Il est des chut exquis, même des mémorables,
Des non-dits devenant agréable moment,
Où d’inutiles bruits deviennent contestables
Et où l’on entend tout, silencieusement.
Un chut apaisera le babil d’un enfant
Le menant au sommeil dans un tendre sourire ;
Il remplace les mots d’un cœur s’extasiant
De voir que le printemps sait toujours refleurir.


Le mutisme parfois émerveille l’humain
Quand il sait écouter l’admirable nature
Quand son bonheur n’a pas la crainte du demain,
Quand l’amour du prochain forge une paix qui dure.
Car le chut anticipe un mot immodéré,
Empêche que surgisse un désaccord soudain
Il conduit les esprits au calme pondéré
Jugeant avec raison sans haine ni dédain.

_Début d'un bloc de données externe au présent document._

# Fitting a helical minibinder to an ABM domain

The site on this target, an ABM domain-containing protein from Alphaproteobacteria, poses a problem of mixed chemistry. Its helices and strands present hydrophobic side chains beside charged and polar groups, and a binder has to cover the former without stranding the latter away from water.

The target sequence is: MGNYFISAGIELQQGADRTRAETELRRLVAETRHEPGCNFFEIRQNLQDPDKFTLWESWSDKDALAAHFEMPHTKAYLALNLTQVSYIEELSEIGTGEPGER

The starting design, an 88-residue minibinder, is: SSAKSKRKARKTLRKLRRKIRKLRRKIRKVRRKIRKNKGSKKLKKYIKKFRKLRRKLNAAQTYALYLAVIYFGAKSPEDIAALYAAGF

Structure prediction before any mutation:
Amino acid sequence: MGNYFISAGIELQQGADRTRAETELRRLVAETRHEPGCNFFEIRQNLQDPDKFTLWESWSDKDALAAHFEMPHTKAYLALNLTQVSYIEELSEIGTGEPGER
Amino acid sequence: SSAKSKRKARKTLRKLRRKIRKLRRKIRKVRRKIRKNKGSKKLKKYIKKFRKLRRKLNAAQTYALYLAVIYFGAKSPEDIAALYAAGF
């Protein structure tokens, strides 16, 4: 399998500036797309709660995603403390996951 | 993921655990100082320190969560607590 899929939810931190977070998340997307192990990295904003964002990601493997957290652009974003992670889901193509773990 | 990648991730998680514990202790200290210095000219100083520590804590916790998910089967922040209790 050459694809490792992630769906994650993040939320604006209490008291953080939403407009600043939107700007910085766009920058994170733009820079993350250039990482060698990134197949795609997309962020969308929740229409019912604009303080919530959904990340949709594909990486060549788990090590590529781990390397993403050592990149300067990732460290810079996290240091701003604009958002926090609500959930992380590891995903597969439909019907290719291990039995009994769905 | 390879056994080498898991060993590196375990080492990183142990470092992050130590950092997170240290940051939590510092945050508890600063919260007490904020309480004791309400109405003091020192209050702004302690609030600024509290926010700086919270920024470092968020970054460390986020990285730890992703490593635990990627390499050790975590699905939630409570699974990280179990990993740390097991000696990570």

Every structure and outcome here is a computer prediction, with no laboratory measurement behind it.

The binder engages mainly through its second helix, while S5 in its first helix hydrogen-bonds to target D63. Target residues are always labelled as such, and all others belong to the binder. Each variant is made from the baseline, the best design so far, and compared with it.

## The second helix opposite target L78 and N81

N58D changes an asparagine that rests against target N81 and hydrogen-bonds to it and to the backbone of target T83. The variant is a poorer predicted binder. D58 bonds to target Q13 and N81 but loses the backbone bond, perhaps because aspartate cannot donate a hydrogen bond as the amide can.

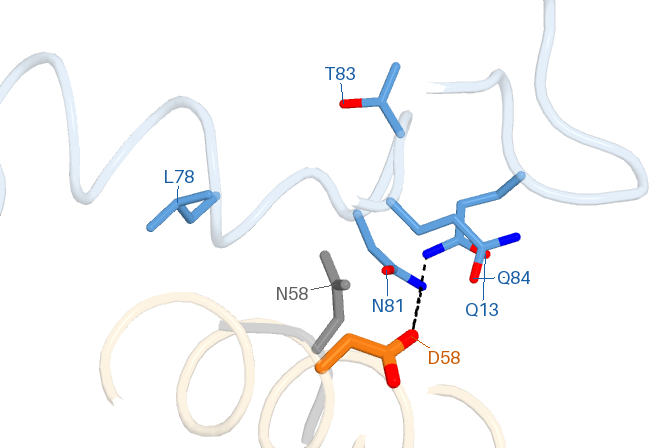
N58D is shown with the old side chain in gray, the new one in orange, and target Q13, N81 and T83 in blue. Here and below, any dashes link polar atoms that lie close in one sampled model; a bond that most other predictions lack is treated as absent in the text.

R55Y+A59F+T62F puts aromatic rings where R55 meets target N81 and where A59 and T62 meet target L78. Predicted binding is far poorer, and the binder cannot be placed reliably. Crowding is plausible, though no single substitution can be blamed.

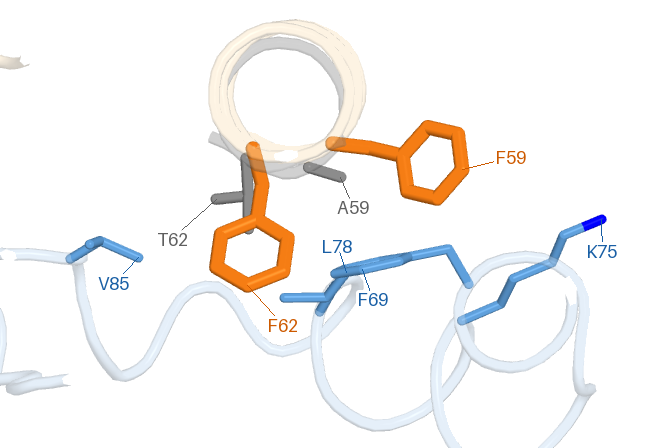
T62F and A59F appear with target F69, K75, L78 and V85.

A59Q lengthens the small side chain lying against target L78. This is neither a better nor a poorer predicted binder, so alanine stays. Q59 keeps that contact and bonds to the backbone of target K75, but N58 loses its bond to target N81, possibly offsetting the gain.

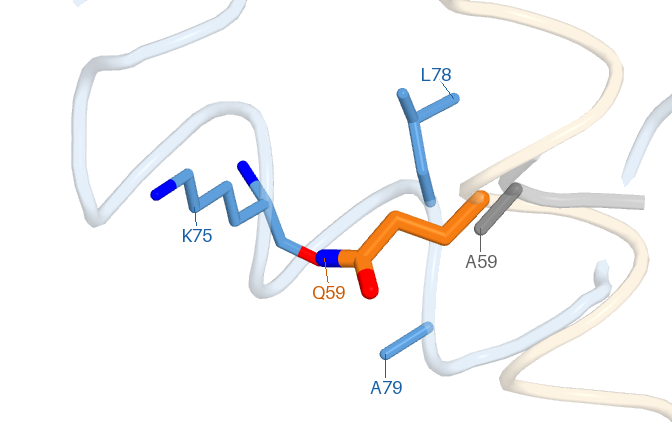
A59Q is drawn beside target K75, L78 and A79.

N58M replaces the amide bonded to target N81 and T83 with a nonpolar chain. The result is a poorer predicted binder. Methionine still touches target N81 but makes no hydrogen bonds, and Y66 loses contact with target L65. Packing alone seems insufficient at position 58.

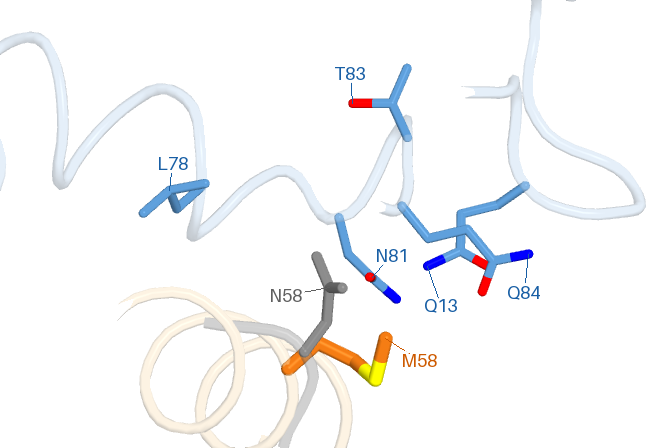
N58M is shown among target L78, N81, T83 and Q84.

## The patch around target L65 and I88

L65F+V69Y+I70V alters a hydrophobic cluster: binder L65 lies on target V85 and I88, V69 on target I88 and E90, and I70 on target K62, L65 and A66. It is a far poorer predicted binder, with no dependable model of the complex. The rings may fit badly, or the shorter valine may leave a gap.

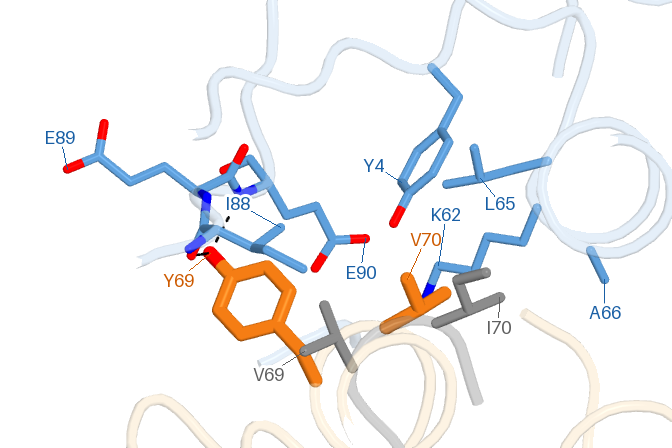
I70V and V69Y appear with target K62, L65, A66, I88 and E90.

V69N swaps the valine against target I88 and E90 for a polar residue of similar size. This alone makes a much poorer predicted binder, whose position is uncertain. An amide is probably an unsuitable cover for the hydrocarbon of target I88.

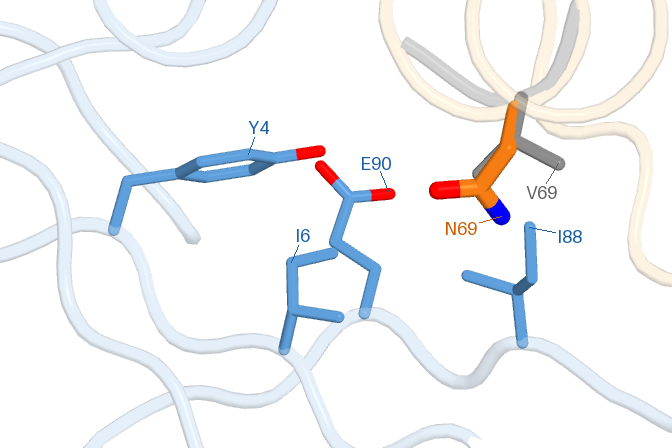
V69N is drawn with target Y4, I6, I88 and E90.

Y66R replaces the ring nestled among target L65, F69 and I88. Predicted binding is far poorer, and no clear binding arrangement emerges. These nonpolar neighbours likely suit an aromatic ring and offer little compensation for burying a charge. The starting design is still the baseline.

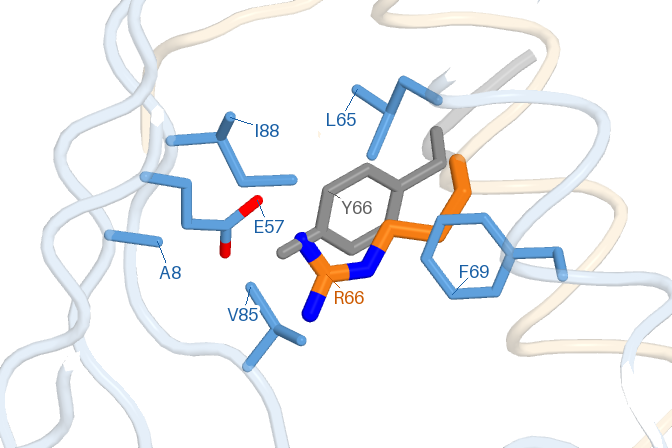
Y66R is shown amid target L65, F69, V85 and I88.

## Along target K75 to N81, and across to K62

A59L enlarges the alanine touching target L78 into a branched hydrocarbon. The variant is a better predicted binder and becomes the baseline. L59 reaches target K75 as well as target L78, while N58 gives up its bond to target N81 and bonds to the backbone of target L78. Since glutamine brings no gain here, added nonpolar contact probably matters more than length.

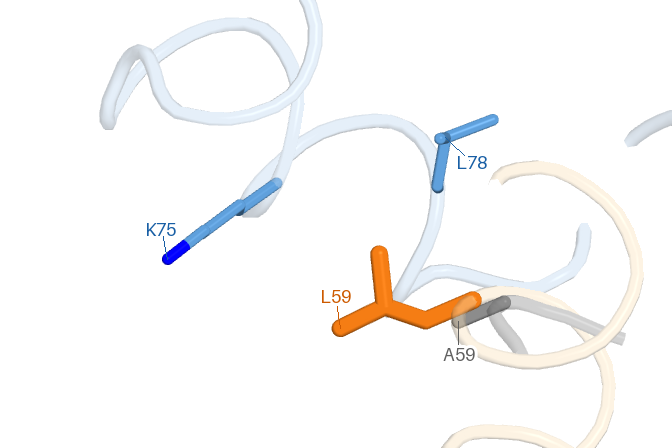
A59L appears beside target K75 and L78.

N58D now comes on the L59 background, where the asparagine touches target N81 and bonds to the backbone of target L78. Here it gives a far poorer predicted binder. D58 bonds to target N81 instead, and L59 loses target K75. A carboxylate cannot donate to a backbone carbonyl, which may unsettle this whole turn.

Si le silence est d’or, le chut ambassadeur
Est la gemme qui vient décorer son blason,
Comment imaginer sans ce prédécesseur
Les secrets retenus ou l’absence d’un son ?
Est-ce un arrêt brutal ou un délai subtil
Que donne ce mot-clé à la pensée de l’homme
Est-ce de la parole un provisoire exil
Ou bien de la raison le sage métronome ?


Voulez vous un secret ? Il est un chut exquis
C’est celui que l’amour propose de connaître,
C’est un geste si doux qu’il n’admet pas l’oubli
C’est un bonheur gravé dont le plaisir est maître :
En évitant tout mot qui serait inutile
C’est de la femme aimée un baiser qui s’en vient
Imposer à la bouche un silence fébrile,
Instant de paradis, indissoluble lien.